Pollarding on the Waterproof Bank

With the wet conditions limiting our movements around the reserve we decided to get onto pollarding the willow trees that grow alongside the waterproof bank. The willows are managed on the bank for two purposes, firstly to stop them growing over the path and secondly to prevent them from becoming too large, blowing over and damaging the bank which forms part of a flood defence system.  Several years ago they were pollarded with the aid of an excavator with a mulching head, not the neatest way of working but at the time the only way available. The plan was to manage them as they re-grew by using a tractor mounted flail to cut them more like a hedge, but sadly for several reasons this never happened and the branches grew to large leaving it to either be a job for a digger again or for plenty of hard work with chainsaws. 

So today we made a start, we needed to get a plan of attack and work out the most effective method of dealing with all of the cut branches.  The narrow bank means that there is very little space to work with as it is only a few meters wide and the path at the top would also soon cut up. Our initial plan was to cut the branches, stack them and move them with the grab, but we couldn’t fit very much in. Secondly we decided to push loads away with the grab but this damaged the path, we then used small trailer loads but this cut up the path. We can’t drag it away by hand as there are many tones branches to move, and over long distances so this was also impractical. So we stopped and pondered the next plan... this is to borrow a wood chipper and also put small loads into a trailer where possible and drag where possible. It will take a lot longer, and be a lot nosier but with a spot of luck produce a really good job over the next few weeks.

 The Waterproof Bank 
Loading the Grab

Pollarding with a digger about 5 years ago.
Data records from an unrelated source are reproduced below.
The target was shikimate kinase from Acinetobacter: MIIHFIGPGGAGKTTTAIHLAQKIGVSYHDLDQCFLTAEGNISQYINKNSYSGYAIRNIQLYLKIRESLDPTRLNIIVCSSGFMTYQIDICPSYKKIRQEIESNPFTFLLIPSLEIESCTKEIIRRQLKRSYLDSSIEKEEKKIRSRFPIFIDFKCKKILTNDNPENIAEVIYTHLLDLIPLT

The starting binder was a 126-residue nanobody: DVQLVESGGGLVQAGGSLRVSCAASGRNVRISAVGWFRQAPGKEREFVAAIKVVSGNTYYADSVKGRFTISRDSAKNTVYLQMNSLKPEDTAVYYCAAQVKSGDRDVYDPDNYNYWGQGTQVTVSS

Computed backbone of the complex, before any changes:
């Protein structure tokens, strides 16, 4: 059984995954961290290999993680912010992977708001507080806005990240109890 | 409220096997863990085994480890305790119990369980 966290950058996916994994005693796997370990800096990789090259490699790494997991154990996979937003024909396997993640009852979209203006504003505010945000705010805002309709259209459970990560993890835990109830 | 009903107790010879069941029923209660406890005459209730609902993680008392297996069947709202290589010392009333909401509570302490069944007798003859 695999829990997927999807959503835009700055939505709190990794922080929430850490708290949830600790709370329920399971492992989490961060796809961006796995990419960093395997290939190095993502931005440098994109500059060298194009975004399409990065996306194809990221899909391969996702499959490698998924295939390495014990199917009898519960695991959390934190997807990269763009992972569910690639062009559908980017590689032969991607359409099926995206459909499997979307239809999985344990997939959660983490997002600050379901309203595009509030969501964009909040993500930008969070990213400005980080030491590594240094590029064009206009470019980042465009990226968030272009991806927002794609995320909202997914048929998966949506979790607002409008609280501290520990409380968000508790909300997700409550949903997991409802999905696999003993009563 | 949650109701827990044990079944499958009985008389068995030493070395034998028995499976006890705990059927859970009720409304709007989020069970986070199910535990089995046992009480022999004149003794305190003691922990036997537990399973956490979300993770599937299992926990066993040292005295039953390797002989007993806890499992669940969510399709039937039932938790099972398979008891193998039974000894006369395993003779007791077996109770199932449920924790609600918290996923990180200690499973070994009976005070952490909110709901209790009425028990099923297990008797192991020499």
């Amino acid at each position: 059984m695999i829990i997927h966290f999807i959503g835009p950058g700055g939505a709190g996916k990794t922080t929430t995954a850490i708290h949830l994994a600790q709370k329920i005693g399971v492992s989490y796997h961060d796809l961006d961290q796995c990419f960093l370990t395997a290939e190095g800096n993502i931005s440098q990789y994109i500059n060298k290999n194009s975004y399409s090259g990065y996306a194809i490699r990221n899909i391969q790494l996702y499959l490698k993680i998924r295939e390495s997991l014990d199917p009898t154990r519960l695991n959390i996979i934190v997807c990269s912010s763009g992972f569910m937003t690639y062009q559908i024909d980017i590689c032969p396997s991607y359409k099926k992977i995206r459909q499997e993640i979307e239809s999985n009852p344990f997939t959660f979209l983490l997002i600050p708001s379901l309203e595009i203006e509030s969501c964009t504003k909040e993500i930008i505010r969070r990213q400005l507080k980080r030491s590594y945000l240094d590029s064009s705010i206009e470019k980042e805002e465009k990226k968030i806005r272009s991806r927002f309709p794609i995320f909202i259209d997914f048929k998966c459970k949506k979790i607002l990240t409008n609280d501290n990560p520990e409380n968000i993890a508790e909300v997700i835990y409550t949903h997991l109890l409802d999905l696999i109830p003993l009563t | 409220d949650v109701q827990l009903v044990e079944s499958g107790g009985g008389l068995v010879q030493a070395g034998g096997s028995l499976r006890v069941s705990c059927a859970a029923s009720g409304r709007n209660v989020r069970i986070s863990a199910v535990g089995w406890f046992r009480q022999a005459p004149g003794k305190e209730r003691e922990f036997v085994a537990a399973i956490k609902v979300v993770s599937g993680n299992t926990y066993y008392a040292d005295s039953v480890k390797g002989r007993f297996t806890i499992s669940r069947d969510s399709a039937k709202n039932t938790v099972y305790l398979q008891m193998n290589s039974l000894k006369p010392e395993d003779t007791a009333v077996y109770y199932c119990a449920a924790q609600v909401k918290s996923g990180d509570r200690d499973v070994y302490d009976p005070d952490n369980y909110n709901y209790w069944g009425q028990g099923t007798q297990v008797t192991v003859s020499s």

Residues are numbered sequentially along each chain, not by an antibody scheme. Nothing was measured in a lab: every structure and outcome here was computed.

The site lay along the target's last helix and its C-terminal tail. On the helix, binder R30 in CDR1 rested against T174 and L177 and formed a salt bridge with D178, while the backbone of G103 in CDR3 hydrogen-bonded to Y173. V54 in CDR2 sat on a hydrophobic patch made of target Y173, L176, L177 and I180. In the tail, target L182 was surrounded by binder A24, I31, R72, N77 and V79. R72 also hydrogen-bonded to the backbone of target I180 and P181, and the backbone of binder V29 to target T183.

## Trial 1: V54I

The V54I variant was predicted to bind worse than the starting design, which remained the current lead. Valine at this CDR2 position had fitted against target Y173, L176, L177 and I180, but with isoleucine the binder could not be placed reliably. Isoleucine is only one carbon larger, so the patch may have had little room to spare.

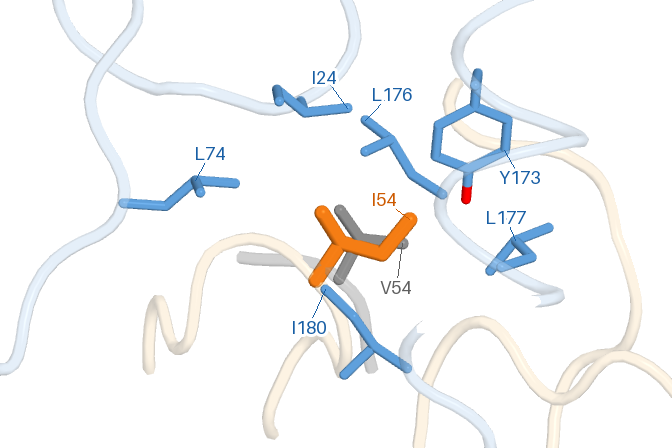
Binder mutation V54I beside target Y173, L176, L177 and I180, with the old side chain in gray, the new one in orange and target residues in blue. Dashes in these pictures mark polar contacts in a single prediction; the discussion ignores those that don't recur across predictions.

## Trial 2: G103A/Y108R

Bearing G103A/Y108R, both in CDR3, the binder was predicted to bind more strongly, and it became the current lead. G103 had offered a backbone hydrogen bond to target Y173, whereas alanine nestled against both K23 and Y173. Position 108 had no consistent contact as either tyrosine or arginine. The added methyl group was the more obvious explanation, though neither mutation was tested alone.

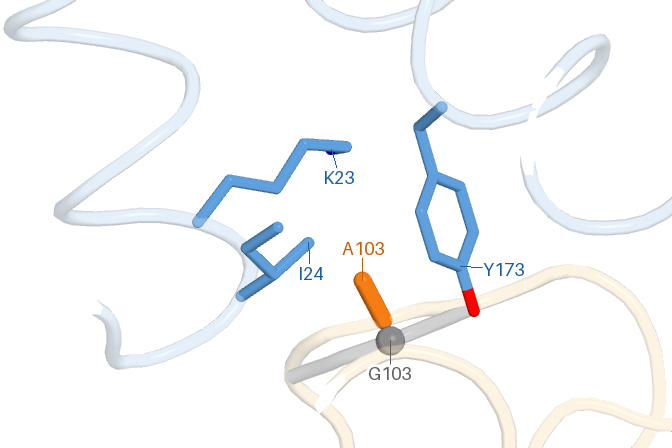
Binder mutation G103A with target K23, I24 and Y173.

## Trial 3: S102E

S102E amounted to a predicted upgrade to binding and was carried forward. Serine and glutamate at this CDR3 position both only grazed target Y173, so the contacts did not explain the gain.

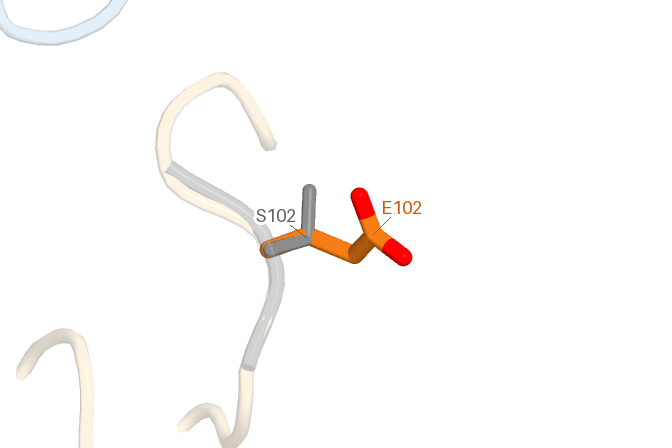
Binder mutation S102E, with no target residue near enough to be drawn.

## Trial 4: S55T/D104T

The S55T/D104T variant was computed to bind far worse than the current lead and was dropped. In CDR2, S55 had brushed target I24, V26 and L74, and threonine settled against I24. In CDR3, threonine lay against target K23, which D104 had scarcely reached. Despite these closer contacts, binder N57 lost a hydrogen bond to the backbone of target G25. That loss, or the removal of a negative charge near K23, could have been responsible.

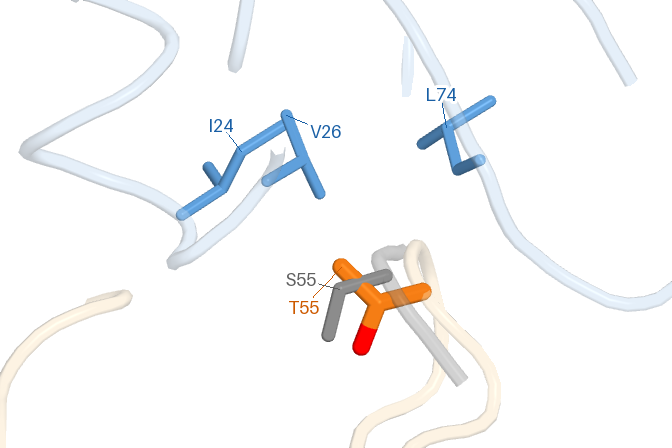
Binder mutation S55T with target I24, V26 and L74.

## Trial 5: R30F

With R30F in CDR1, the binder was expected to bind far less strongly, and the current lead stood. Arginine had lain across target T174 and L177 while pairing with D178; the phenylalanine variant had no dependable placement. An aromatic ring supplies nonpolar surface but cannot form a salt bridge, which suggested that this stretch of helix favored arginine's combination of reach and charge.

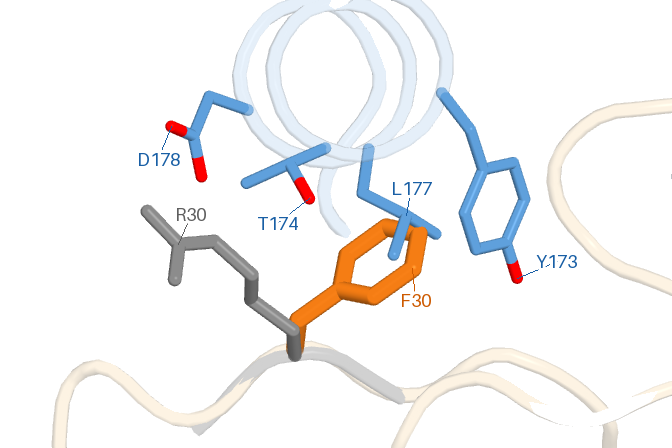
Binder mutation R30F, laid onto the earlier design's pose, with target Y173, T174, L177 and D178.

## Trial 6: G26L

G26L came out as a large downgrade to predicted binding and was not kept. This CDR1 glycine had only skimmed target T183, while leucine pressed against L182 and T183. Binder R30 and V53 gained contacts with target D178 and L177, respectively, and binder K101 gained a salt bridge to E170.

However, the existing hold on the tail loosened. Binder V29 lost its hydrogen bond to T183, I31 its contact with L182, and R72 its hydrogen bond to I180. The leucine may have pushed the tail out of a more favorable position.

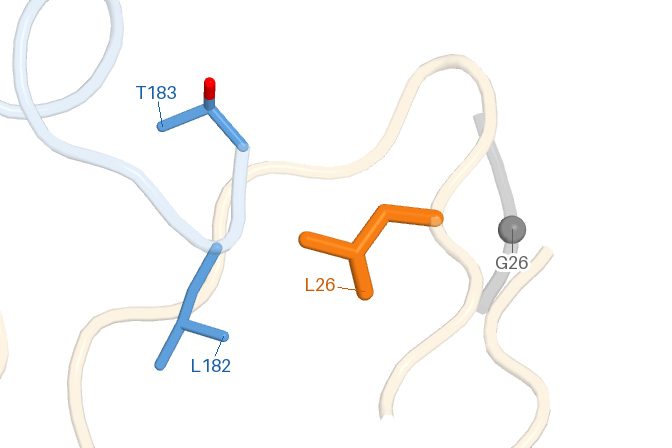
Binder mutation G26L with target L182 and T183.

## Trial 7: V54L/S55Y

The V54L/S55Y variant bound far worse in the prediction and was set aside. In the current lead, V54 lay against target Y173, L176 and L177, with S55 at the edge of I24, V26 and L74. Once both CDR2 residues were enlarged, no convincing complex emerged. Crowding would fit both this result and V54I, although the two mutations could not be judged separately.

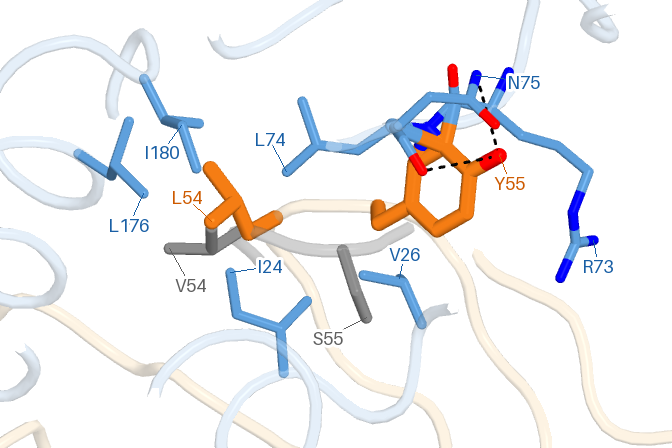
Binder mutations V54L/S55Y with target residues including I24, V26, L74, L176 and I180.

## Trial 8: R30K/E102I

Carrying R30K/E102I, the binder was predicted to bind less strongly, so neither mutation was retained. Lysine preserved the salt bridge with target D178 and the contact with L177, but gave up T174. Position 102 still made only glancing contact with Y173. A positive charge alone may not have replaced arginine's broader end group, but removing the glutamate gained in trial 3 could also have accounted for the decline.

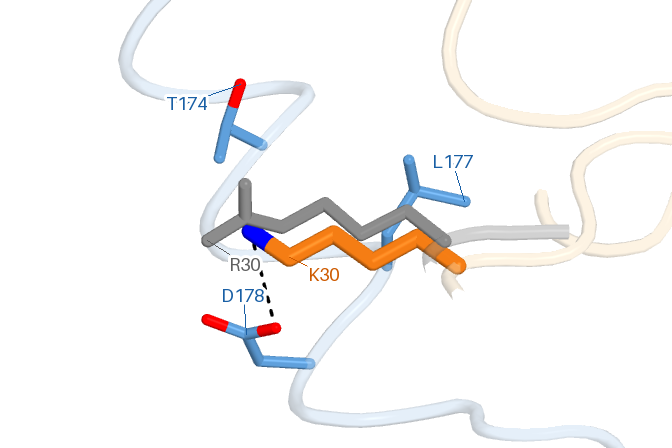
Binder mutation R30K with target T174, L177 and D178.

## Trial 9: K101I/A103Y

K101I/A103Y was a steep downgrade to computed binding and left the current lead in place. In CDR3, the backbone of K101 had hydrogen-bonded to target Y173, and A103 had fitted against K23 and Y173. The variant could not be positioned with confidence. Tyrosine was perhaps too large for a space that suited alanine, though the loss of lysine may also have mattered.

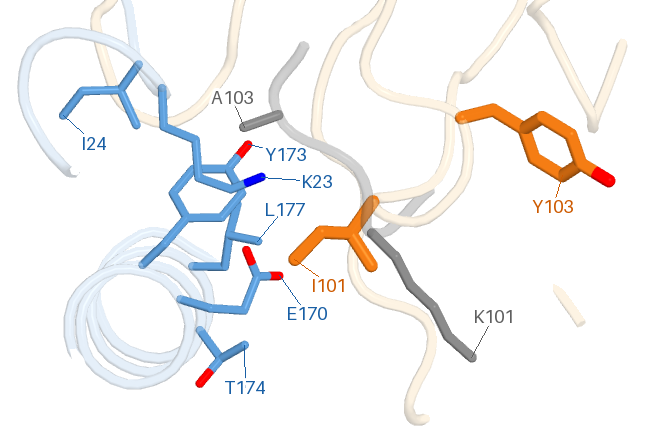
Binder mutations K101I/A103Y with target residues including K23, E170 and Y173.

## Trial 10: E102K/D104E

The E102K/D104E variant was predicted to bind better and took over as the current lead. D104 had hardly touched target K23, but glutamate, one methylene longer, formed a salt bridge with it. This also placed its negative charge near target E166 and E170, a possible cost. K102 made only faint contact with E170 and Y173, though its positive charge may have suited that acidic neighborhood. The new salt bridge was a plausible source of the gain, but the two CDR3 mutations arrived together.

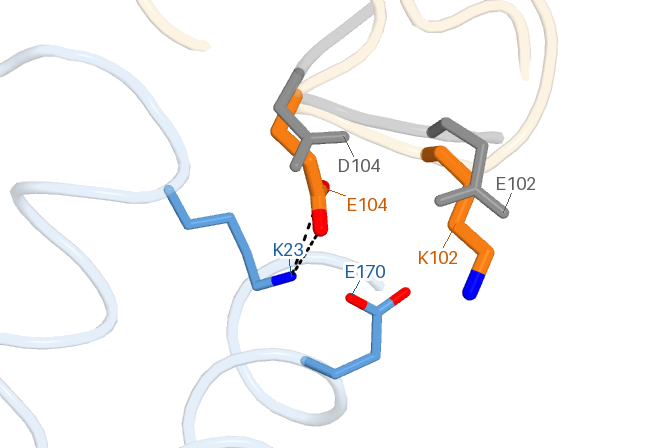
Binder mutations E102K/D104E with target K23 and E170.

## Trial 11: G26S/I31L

I also started making a sign for the Lode and Longmeadow Community Wood at White Fen. Gale from our Learning team wrote the name on a big plank of oak Jamie Cakebread from Cambridge Restoration had given us a while back and I routed it in. White Fen Wood is a lot shorter than ‘Lode and Longmeadow Community Wood’  I plan to paint the letters and then set it into the ground somewhere on White Fen. The writing is a bit wobbly, but, well it kind of looks ok I recon, in a rustic wobbly wood kind of a way.